The problem background:
A function's internalContext will point to either the function's argument context, or, if one exists (ie, in a definition), its expression context. In the latter case, the expression context will import the argument context, and that's the only way to access it.
An import (DUContext::Import) effectively has two types, say specialization types and normal types. The normal type just stores a reference the actual DUContext being imported. The specialization type instead stores a declarationId, which is resolved to return the declaration's internalContext() as the import.
The problem:
A function specialization's expression context thinks it's importing the parameter context, in reality the context is importing a declaration id which points right back to the expression context via internalContext.
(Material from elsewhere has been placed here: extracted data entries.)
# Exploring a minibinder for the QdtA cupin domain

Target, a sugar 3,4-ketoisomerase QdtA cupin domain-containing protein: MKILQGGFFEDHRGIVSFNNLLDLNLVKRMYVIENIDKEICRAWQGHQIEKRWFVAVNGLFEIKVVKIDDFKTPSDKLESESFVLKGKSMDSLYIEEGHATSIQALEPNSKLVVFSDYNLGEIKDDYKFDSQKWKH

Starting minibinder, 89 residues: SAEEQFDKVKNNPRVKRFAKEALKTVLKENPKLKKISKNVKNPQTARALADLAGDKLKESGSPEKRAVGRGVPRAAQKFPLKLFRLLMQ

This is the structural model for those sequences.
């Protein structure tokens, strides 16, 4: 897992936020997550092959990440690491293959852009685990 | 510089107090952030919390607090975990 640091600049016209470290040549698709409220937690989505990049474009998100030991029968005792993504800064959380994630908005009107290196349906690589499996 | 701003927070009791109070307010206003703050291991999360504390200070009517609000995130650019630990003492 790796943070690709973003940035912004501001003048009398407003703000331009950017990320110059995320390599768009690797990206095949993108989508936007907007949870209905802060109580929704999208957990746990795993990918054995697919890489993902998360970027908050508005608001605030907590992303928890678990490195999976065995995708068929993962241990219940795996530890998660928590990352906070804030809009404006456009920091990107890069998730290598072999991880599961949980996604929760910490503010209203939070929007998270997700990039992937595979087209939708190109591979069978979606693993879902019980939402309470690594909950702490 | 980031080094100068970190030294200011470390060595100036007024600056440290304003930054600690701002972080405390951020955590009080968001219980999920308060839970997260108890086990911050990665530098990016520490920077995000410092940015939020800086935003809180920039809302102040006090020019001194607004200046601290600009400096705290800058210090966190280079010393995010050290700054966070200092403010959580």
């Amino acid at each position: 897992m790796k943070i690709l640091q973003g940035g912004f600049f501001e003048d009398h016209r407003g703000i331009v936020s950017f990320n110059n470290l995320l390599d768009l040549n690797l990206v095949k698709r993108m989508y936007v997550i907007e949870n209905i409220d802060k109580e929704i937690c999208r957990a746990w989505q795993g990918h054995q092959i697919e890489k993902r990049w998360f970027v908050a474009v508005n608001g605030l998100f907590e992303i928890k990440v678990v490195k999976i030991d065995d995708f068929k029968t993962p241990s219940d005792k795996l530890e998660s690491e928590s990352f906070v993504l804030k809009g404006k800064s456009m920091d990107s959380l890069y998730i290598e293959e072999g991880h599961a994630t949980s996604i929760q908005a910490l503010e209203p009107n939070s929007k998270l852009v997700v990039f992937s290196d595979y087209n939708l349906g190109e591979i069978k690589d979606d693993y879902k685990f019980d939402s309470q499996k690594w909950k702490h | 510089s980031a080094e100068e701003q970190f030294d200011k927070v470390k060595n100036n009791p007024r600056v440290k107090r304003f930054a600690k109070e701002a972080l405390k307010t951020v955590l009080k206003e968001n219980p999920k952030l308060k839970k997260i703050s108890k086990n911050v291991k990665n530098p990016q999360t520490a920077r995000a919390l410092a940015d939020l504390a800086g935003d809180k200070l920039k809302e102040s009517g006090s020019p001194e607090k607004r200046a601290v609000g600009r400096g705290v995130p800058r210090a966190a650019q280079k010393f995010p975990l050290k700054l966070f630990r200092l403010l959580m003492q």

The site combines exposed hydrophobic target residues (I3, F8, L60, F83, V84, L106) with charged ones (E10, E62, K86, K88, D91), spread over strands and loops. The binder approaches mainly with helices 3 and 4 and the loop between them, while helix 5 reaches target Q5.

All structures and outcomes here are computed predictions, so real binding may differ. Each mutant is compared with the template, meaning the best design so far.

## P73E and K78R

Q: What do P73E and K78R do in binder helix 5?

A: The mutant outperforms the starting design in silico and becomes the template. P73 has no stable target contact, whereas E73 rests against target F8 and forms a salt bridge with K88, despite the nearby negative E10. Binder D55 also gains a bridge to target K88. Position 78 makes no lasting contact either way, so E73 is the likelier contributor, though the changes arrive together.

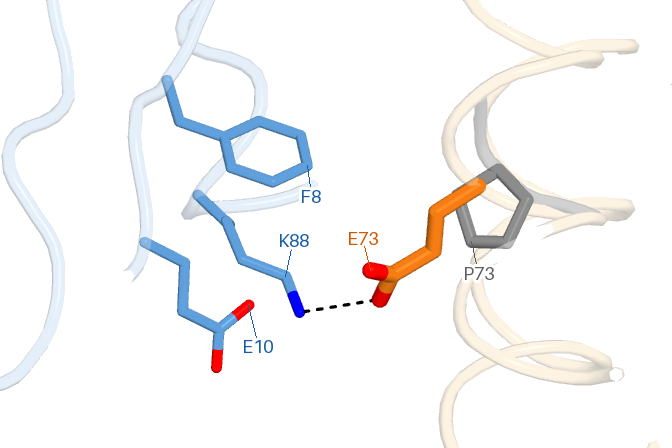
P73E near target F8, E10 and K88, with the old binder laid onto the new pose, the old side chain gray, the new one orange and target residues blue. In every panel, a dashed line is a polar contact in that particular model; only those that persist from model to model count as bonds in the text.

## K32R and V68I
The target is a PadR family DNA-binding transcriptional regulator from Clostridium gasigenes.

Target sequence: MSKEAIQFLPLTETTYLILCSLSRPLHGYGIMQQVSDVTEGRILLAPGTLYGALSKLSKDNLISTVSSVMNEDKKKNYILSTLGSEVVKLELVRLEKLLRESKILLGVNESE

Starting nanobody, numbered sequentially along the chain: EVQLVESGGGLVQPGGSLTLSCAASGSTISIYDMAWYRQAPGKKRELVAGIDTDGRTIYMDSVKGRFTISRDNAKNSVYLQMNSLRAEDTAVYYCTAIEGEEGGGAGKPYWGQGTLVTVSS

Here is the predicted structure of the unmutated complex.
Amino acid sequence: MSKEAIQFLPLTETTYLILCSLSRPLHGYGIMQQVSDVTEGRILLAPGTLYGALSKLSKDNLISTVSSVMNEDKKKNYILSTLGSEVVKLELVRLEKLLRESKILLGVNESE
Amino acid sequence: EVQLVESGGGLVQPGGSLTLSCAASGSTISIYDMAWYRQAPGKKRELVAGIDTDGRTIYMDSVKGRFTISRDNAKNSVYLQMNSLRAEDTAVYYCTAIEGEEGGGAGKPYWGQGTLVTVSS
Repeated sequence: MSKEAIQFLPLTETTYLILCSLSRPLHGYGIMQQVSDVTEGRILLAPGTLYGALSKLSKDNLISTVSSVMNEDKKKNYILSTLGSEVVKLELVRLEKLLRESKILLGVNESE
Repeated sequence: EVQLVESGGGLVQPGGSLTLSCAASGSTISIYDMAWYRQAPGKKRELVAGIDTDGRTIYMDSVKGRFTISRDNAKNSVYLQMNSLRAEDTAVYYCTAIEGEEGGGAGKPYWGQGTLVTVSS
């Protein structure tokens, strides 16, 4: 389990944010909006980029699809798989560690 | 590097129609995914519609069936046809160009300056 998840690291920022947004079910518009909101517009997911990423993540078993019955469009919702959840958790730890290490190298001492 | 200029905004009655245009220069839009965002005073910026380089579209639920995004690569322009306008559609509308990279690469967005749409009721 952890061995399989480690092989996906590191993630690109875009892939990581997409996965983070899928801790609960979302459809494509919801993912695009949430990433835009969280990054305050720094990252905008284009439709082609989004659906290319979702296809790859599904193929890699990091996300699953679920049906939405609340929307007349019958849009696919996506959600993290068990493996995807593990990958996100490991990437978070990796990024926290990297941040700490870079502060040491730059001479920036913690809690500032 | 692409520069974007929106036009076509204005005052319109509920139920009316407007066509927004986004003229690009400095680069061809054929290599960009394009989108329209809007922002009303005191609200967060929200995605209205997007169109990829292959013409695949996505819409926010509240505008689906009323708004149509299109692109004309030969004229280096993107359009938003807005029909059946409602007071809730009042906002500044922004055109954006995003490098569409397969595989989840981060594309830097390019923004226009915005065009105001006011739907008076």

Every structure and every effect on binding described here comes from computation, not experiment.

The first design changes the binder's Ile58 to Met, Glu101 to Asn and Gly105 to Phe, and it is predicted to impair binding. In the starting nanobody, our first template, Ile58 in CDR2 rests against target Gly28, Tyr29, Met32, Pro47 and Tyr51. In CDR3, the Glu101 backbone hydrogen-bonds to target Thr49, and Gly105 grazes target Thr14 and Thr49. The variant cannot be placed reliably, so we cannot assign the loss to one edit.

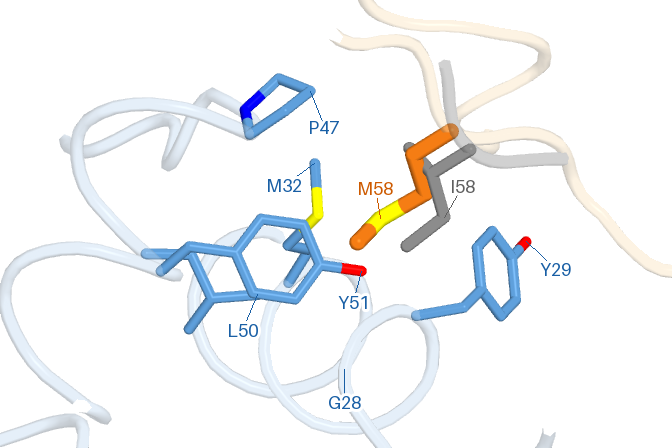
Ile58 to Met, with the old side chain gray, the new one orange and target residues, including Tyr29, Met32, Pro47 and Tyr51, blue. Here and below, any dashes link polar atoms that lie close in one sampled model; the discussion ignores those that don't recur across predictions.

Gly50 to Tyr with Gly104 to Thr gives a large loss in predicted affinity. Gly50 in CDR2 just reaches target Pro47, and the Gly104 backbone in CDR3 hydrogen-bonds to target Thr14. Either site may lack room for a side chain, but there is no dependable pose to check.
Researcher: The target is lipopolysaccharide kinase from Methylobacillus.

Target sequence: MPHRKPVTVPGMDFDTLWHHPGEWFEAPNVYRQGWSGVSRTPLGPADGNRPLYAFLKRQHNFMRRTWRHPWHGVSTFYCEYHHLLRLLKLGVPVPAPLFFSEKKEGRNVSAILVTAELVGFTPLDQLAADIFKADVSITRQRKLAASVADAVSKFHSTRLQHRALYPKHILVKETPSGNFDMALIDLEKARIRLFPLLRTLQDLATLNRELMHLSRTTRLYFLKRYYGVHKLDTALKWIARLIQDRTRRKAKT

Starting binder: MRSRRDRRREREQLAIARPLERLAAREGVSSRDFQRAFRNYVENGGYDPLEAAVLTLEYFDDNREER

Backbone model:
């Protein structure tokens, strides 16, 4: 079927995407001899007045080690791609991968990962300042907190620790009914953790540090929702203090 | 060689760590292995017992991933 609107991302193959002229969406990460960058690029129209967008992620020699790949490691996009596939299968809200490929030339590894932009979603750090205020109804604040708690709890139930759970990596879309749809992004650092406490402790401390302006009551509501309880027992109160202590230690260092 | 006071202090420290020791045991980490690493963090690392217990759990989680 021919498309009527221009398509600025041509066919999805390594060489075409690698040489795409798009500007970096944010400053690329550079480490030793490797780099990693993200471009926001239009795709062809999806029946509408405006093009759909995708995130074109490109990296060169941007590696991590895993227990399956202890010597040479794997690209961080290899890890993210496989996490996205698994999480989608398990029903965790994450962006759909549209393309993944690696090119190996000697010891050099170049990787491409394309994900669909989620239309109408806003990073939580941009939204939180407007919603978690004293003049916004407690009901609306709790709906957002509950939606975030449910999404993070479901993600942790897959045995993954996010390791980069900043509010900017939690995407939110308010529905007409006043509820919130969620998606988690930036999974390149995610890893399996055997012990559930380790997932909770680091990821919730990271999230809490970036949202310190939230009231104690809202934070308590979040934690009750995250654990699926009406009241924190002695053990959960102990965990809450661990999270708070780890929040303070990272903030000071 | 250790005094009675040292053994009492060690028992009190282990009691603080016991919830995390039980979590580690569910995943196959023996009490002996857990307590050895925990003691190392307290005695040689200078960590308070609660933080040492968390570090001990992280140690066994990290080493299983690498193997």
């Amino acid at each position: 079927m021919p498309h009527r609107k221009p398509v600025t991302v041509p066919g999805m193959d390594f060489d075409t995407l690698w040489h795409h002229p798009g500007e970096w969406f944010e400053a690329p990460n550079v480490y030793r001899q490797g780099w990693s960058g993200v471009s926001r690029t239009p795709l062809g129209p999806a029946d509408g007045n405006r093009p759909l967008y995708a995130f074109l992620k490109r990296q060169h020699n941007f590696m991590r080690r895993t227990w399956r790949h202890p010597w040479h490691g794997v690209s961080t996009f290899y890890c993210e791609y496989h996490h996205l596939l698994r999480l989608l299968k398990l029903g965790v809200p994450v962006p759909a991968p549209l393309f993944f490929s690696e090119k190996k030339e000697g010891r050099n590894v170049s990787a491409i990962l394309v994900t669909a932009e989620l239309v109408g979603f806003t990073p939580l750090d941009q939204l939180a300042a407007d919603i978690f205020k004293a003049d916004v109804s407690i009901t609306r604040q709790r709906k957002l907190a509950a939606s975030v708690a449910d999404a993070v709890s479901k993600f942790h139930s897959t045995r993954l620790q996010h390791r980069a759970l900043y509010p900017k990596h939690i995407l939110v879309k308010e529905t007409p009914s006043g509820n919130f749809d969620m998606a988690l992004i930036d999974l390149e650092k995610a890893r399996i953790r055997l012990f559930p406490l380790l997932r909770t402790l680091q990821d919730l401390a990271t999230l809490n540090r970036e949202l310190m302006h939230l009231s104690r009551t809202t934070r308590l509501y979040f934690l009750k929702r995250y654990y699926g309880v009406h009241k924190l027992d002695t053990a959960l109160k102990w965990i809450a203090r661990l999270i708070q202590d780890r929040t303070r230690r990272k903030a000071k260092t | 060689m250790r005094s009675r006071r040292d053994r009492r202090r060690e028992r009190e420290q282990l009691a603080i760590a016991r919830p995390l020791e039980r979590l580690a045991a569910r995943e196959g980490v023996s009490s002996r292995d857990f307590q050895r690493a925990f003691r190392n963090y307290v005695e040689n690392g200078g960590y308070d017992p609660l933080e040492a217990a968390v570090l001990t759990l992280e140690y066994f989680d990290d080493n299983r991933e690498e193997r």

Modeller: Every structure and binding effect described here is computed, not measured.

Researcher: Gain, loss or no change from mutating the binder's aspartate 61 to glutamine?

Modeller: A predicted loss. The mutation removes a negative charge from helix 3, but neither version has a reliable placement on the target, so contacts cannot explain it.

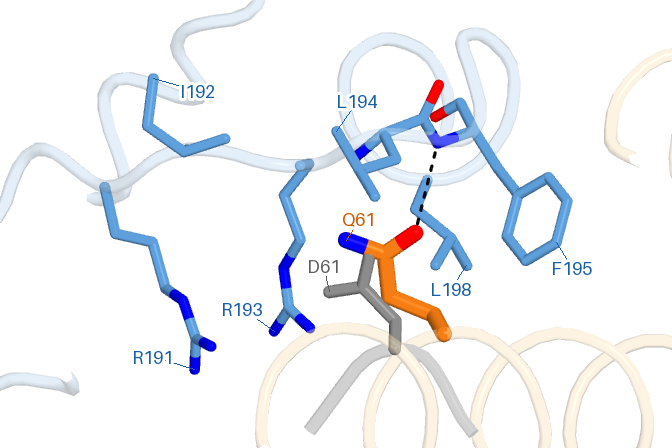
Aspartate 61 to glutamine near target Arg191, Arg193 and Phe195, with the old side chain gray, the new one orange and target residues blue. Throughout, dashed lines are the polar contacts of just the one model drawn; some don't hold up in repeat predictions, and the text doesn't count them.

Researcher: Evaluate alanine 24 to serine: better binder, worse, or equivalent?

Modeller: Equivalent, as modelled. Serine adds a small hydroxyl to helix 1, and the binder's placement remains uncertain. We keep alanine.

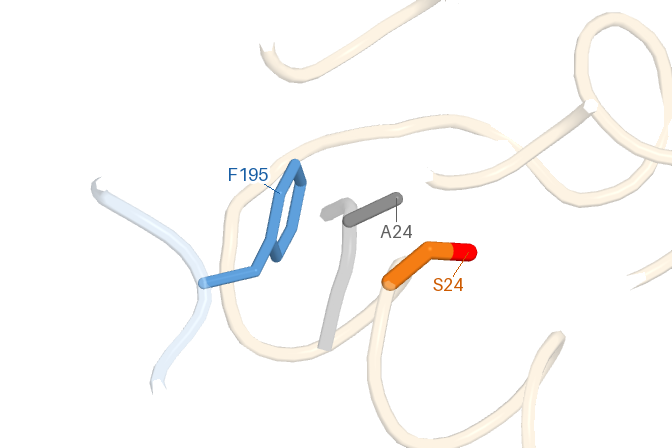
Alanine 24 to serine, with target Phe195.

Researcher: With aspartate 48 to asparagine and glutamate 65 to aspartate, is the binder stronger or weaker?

Therefore a specialization function's expression context will import itself and be blissfully unaware of its own parameters (and crash).
The solution:
1. If an AbstractFunctionDeclaration knows where its parameter context is, it doesn't have to ask its expression context for it, so reference it.
2. As far as I know, a function's expression context will never be imported into another context, therefore it's safe to say that if the declarationId of an import points to an AbstractFunctionDeclaration, the desired context is the parameter context, therefore always return the internalFunctionContext and not the internalContext in that case.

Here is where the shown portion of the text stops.